Ober covers other recommendations regarding renewable energy credits and a call for cleaner-burning energies Rocky Mountain Power pursues to be in Utah, including in Summit County.

The discussion about energy is scheduled to start at 5:30 p.m. in the City Council chambers at the Marsac Building. It is expected to last 30 minutes.

The talk on Thursday will continue the municipal government’s wide-ranging efforts meant to reduce carbon emissions. Leaders want municipal operations to reach what is known as net zero in carbon emissions by 2022 and have the goal of the wider community reaching net zero by 2032. Net zero carbon emissions does not require the elimination of emissions and it normally involves reducing the use of emissions-creating energies and some sort of offset for those that are used.
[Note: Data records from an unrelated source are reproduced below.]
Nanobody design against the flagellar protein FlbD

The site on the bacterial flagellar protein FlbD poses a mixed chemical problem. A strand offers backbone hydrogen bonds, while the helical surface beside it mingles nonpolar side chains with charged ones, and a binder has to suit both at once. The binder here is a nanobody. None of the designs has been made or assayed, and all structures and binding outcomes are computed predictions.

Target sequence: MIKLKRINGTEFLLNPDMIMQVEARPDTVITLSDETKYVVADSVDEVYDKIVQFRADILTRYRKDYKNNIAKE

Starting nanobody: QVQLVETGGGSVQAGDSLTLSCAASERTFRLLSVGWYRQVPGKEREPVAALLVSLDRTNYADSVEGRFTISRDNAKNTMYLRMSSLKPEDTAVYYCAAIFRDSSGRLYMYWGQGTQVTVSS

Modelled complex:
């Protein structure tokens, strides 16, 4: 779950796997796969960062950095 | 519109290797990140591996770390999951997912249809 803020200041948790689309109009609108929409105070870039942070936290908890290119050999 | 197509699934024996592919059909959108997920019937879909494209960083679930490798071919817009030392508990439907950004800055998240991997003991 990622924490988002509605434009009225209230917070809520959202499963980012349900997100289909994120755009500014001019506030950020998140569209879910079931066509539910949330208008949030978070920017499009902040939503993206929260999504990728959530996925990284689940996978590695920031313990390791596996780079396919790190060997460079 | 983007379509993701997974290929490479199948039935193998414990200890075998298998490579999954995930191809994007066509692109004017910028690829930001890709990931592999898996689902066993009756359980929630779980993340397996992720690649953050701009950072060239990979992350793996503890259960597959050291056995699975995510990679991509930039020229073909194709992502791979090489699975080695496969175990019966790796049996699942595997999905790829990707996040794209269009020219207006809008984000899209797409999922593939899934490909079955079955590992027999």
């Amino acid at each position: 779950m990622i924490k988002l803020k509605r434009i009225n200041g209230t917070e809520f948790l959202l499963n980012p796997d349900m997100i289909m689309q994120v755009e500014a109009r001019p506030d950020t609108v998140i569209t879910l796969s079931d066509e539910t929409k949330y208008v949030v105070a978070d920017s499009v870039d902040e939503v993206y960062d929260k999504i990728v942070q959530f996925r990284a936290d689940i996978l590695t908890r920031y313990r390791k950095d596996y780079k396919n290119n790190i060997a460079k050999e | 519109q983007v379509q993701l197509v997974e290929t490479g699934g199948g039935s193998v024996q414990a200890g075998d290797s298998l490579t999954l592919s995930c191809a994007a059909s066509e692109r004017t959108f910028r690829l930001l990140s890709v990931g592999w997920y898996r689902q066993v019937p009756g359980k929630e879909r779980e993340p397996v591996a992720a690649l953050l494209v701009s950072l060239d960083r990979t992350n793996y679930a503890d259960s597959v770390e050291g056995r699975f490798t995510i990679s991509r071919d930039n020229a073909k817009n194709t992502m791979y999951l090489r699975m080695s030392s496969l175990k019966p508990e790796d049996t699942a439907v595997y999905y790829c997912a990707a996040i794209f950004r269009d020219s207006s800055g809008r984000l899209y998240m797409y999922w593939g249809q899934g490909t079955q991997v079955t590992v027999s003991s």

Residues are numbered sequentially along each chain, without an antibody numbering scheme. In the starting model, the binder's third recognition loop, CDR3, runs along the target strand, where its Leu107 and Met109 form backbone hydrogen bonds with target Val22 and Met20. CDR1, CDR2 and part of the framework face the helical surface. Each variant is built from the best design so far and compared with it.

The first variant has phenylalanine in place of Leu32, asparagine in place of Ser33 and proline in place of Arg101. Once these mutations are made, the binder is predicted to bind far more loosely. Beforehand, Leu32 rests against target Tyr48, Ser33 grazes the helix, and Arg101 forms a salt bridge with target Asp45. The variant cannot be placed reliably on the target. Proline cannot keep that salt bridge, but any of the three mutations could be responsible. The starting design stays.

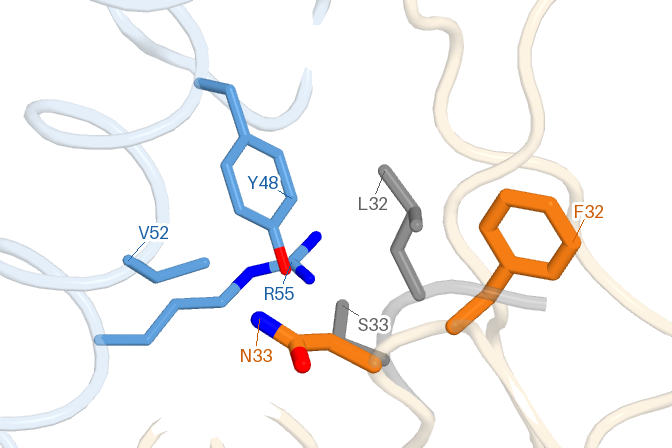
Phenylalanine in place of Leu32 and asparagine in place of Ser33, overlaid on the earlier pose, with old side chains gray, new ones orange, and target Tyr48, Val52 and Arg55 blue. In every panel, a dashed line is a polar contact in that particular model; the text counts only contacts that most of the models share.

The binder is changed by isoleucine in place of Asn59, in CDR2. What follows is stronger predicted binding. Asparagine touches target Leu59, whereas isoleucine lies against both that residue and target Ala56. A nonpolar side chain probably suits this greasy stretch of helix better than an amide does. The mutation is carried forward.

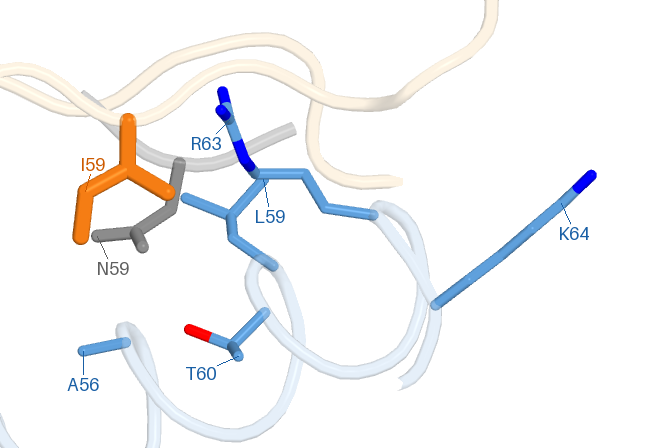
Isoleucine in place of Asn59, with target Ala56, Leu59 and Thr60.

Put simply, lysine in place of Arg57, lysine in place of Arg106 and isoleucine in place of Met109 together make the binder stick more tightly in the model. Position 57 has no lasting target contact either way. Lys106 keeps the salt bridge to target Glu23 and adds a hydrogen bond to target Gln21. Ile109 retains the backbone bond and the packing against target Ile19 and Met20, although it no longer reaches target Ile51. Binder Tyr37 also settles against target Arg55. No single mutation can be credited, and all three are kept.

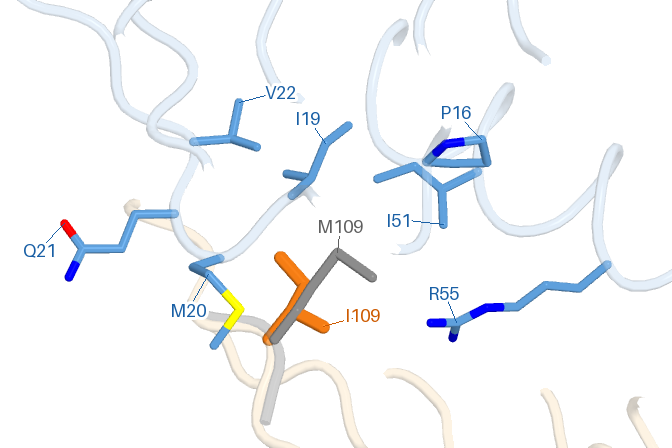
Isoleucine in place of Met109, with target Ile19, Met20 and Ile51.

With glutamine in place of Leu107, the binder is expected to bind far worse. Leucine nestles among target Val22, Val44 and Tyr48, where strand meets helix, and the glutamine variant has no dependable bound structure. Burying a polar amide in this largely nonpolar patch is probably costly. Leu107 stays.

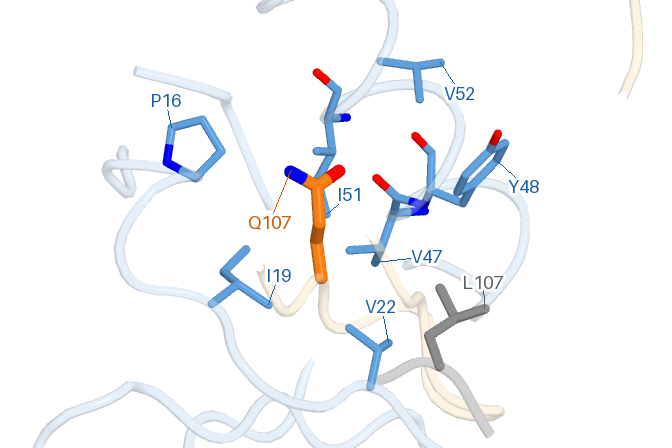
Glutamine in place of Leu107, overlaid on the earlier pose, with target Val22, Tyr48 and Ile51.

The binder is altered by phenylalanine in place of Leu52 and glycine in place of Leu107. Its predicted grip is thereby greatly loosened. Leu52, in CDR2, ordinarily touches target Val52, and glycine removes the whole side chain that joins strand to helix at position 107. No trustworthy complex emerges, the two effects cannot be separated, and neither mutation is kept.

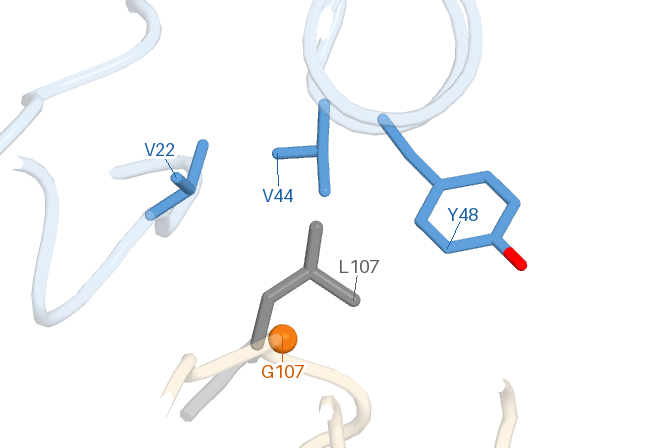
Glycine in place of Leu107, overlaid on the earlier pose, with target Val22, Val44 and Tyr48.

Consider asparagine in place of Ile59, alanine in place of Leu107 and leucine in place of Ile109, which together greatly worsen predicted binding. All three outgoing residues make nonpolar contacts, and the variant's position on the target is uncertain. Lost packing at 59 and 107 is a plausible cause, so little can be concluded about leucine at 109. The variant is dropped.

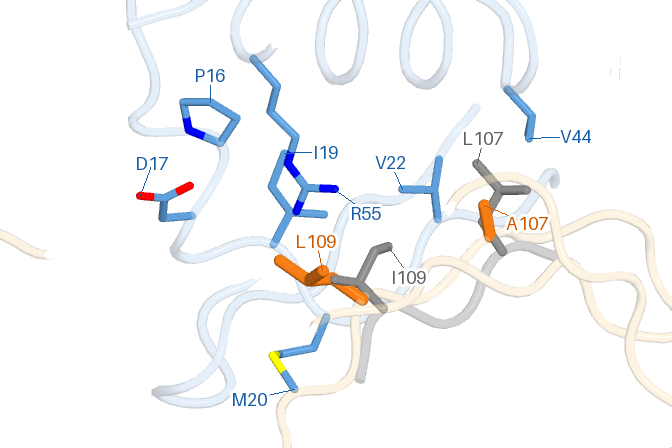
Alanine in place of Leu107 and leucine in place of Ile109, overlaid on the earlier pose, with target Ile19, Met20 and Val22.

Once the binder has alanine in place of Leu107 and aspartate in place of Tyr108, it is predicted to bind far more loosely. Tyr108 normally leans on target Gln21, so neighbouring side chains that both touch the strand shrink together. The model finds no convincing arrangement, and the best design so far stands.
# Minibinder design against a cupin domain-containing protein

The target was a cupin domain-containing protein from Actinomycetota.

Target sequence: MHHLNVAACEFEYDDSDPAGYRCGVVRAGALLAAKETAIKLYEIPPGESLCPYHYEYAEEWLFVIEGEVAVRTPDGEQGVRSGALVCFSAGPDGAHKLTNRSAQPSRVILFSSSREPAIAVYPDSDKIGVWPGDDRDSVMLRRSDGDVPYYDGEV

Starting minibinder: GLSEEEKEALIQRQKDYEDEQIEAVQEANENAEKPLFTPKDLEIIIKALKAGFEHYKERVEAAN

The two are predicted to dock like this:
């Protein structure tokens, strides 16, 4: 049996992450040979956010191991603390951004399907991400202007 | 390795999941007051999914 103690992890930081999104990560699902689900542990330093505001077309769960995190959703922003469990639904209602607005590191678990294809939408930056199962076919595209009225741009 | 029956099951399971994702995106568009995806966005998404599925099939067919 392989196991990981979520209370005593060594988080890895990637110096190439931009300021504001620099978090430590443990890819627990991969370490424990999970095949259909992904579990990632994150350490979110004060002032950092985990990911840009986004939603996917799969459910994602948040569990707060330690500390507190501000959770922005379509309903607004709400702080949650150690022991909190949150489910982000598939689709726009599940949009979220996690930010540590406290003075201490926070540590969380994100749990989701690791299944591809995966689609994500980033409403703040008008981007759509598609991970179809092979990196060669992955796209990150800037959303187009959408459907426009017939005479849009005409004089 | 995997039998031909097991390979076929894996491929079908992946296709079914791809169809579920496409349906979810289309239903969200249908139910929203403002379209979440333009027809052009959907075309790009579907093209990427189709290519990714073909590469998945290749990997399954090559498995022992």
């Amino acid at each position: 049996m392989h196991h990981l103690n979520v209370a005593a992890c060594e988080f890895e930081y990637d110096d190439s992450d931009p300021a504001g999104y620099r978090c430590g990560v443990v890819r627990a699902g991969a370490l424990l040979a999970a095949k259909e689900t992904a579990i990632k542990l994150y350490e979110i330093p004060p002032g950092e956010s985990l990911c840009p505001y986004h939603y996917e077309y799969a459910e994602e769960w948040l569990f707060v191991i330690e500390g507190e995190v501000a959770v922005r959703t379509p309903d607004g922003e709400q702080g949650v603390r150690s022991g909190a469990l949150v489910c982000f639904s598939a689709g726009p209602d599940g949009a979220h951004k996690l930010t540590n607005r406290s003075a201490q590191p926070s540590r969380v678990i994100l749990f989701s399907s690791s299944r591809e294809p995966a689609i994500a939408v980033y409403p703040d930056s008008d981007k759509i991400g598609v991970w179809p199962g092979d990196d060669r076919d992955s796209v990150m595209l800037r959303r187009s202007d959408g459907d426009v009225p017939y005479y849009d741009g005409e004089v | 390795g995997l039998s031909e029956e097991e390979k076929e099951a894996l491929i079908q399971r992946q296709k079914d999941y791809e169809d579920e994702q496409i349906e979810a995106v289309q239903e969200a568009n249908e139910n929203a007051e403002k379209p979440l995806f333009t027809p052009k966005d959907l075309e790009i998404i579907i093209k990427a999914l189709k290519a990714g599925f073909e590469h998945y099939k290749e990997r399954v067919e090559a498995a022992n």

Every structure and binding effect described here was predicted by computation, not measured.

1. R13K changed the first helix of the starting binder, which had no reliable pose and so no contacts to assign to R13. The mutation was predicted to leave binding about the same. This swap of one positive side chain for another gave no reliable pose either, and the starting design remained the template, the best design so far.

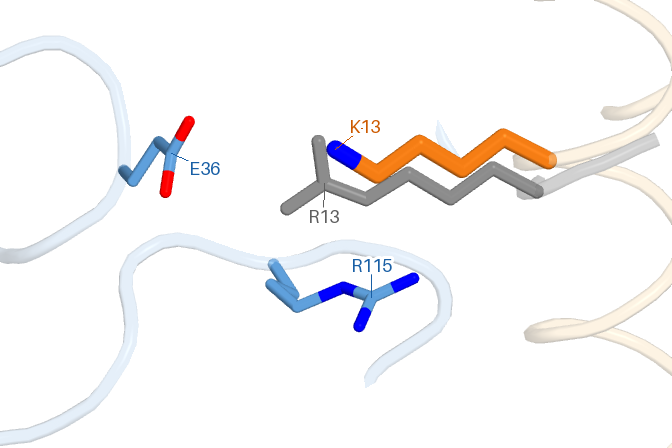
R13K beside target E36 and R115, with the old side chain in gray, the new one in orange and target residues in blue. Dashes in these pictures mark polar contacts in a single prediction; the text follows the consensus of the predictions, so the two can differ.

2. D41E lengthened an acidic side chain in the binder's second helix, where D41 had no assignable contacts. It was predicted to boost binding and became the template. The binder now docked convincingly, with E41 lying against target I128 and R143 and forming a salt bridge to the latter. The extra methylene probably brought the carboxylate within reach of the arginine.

Energy is an important aspect of Park City’s overall environmental efforts. Leaders worry that a warming planet could someday threaten the ski industry that is critical to Park City’s economy.


Rocky Mountain Power’s breakdown of the sources of electricity it produces differs from the numbers contained in a Park City report prepared in anticipation of a Park City Council meeting scheduled on Thursday.

According to a Rocky Mountain Power estimate in 2015, coal accounts for 61.1 percent of the power portfolio, natural gas accounts for 14.1 percent, solar or wind accounts for 9.2 percent and hydroelectric produces 6.4 percent. Rocky Mountain Power says none of the electricity it produces comes from nuclear sources.